Data shown:
=== Section Start ===
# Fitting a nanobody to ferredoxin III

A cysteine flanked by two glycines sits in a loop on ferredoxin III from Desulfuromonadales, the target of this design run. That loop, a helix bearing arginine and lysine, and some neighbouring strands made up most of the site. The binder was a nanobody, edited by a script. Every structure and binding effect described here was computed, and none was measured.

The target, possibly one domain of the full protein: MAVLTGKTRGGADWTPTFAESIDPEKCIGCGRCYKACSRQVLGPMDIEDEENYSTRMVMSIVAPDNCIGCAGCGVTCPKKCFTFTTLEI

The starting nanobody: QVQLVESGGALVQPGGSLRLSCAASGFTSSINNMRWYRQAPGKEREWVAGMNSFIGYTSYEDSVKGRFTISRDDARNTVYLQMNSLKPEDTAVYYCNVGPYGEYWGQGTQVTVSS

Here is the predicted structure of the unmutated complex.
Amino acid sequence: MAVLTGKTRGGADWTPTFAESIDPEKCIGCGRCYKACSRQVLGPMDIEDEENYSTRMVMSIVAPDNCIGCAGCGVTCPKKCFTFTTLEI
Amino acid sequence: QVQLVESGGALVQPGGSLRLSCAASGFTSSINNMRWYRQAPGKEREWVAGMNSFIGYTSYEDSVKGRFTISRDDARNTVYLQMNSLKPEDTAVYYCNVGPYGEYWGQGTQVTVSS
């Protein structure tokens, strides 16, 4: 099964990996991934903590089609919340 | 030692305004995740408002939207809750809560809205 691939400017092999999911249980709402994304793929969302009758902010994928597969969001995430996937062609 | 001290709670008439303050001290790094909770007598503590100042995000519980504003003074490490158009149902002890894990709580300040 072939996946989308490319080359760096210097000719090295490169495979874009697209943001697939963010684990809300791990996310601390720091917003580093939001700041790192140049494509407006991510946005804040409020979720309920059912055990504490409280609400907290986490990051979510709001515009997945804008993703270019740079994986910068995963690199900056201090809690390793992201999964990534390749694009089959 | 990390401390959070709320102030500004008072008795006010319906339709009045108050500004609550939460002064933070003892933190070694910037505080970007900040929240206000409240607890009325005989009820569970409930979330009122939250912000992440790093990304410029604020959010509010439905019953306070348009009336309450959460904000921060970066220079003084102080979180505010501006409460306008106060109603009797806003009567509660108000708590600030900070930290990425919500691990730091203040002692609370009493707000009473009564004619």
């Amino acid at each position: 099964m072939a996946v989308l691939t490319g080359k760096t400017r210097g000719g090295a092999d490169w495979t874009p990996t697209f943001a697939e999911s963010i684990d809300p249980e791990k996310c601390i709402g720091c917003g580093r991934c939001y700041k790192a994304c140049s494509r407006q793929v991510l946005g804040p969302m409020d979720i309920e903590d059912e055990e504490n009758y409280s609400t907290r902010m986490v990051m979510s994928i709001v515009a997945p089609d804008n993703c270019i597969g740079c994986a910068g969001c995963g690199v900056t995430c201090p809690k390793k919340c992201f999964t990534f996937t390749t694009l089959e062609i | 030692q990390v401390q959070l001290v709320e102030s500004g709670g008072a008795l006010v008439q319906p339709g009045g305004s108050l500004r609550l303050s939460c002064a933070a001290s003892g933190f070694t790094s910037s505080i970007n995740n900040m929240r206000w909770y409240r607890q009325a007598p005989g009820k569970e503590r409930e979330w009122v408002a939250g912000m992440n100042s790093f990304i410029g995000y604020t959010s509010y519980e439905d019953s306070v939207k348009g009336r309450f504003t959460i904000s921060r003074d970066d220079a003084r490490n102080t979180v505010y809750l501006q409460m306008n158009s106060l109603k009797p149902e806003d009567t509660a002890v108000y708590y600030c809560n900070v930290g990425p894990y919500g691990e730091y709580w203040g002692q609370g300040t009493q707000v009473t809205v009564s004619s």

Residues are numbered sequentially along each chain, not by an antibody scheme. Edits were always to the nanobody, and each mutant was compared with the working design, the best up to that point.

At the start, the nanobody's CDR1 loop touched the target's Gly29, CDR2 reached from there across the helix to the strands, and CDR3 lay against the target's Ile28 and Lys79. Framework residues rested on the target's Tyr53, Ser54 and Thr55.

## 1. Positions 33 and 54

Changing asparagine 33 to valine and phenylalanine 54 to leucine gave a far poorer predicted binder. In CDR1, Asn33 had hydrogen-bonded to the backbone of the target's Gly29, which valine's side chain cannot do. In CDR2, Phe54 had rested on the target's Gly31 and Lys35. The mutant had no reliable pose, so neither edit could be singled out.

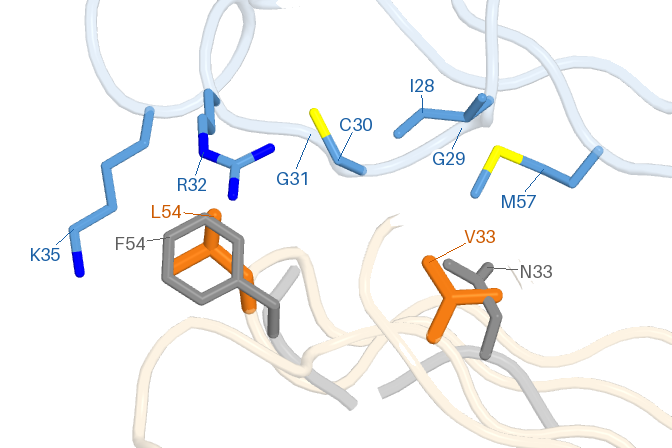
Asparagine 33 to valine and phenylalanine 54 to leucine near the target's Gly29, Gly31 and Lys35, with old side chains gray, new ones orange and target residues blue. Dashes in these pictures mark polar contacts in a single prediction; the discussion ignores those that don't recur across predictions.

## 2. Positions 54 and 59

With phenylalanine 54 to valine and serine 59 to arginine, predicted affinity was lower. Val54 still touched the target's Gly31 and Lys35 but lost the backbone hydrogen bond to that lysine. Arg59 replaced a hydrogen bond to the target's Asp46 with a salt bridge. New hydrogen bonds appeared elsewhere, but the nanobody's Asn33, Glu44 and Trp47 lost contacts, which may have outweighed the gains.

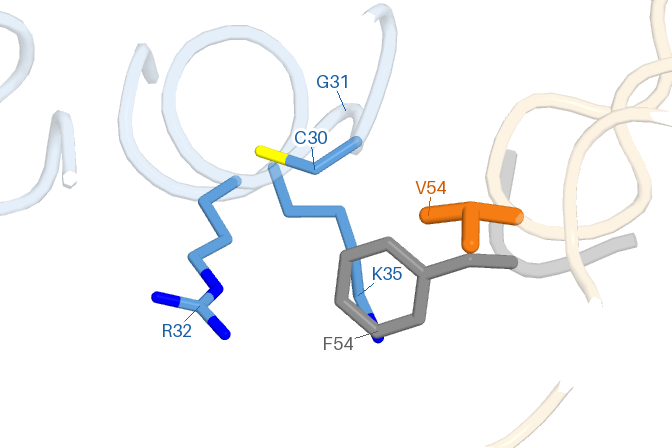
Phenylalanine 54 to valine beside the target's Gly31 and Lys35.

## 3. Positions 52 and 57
=== Section End ===
Instructions for the task: Omit the pictures and output all of the other material exactly.

Task answer:
# Fitting a nanobody to ferredoxin III

A cysteine flanked by two glycines sits in a loop on ferredoxin III from Desulfuromonadales, the target of this design run. That loop, a helix bearing arginine and lysine, and some neighbouring strands made up most of the site. The binder was a nanobody, edited by a script. Every structure and binding effect described here was computed, and none was measured.

The target, possibly one domain of the full protein: MAVLTGKTRGGADWTPTFAESIDPEKCIGCGRCYKACSRQVLGPMDIEDEENYSTRMVMSIVAPDNCIGCAGCGVTCPKKCFTFTTLEI

The starting nanobody: QVQLVESGGALVQPGGSLRLSCAASGFTSSINNMRWYRQAPGKEREWVAGMNSFIGYTSYEDSVKGRFTISRDDARNTVYLQMNSLKPEDTAVYYCNVGPYGEYWGQGTQVTVSS

Here is the predicted structure of the unmutated complex.
Amino acid sequence: MAVLTGKTRGGADWTPTFAESIDPEKCIGCGRCYKACSRQVLGPMDIEDEENYSTRMVMSIVAPDNCIGCAGCGVTCPKKCFTFTTLEI
Amino acid sequence: QVQLVESGGALVQPGGSLRLSCAASGFTSSINNMRWYRQAPGKEREWVAGMNSFIGYTSYEDSVKGRFTISRDDARNTVYLQMNSLKPEDTAVYYCNVGPYGEYWGQGTQVTVSS
């Protein structure tokens, strides 16, 4: 099964990996991934903590089609919340 | 030692305004995740408002939207809750809560809205 691939400017092999999911249980709402994304793929969302009758902010994928597969969001995430996937062609 | 001290709670008439303050001290790094909770007598503590100042995000519980504003003074490490158009149902002890894990709580300040 072939996946989308490319080359760096210097000719090295490169495979874009697209943001697939963010684990809300791990996310601390720091917003580093939001700041790192140049494509407006991510946005804040409020979720309920059912055990504490409280609400907290986490990051979510709001515009997945804008993703270019740079994986910068995963690199900056201090809690390793992201999964990534390749694009089959 | 990390401390959070709320102030500004008072008795006010319906339709009045108050500004609550939460002064933070003892933190070694910037505080970007900040929240206000409240607890009325005989009820569970409930979330009122939250912000992440790093990304410029604020959010509010439905019953306070348009009336309450959460904000921060970066220079003084102080979180505010501006409460306008106060109603009797806003009567509660108000708590600030900070930290990425919500691990730091203040002692609370009493707000009473009564004619």
């Amino acid at each position: 099964m072939a996946v989308l691939t490319g080359k760096t400017r210097g000719g090295a092999d490169w495979t874009p990996t697209f943001a697939e999911s963010i684990d809300p249980e791990k996310c601390i709402g720091c917003g580093r991934c939001y700041k790192a994304c140049s494509r407006q793929v991510l946005g804040p969302m409020d979720i309920e903590d059912e055990e504490n009758y409280s609400t907290r902010m986490v990051m979510s994928i709001v515009a997945p089609d804008n993703c270019i597969g740079c994986a910068g969001c995963g690199v900056t995430c201090p809690k390793k919340c992201f999964t990534f996937t390749t694009l089959e062609i | 030692q990390v401390q959070l001290v709320e102030s500004g709670g008072a008795l006010v008439q319906p339709g009045g305004s108050l500004r609550l303050s939460c002064a933070a001290s003892g933190f070694t790094s910037s505080i970007n995740n900040m929240r206000w909770y409240r607890q009325a007598p005989g009820k569970e503590r409930e979330w009122v408002a939250g912000m992440n100042s790093f990304i410029g995000y604020t959010s509010y519980e439905d019953s306070v939207k348009g009336r309450f504003t959460i904000s921060r003074d970066d220079a003084r490490n102080t979180v505010y809750l501006q409460m306008n158009s106060l109603k009797p149902e806003d009567t509660a002890v108000y708590y600030c809560n900070v930290g990425p894990y919500g691990e730091y709580w203040g002692q609370g300040t009493q707000v009473t809205v009564s004619s």

Residues are numbered sequentially along each chain, not by an antibody scheme. Edits were always to the nanobody, and each mutant was compared with the working design, the best up to that point.

At the start, the nanobody's CDR1 loop touched the target's Gly29, CDR2 reached from there across the helix to the strands, and CDR3 lay against the target's Ile28 and Lys79. Framework residues rested on the target's Tyr53, Ser54 and Thr55.

## 1. Positions 33 and 54

Changing asparagine 33 to valine and phenylalanine 54 to leucine gave a far poorer predicted binder. In CDR1, Asn33 had hydrogen-bonded to the backbone of the target's Gly29, which valine's side chain cannot do. In CDR2, Phe54 had rested on the target's Gly31 and Lys35. The mutant had no reliable pose, so neither edit could be singled out.

Asparagine 33 to valine and phenylalanine 54 to leucine near the target's Gly29, Gly31 and Lys35, with old side chains gray, new ones orange and target residues blue. Dashes in these pictures mark polar contacts in a single prediction; the discussion ignores those that don't recur across predictions.

## 2. Positions 54 and 59

With phenylalanine 54 to valine and serine 59 to arginine, predicted affinity was lower. Val54 still touched the target's Gly31 and Lys35 but lost the backbone hydrogen bond to that lysine. Arg59 replaced a hydrogen bond to the target's Asp46 with a salt bridge. New hydrogen bonds appeared elsewhere, but the nanobody's Asn33, Glu44 and Trp47 lost contacts, which may have outweighed the gains.

Phenylalanine 54 to valine beside the target's Gly31 and Lys35.

## 3. Positions 52 and 57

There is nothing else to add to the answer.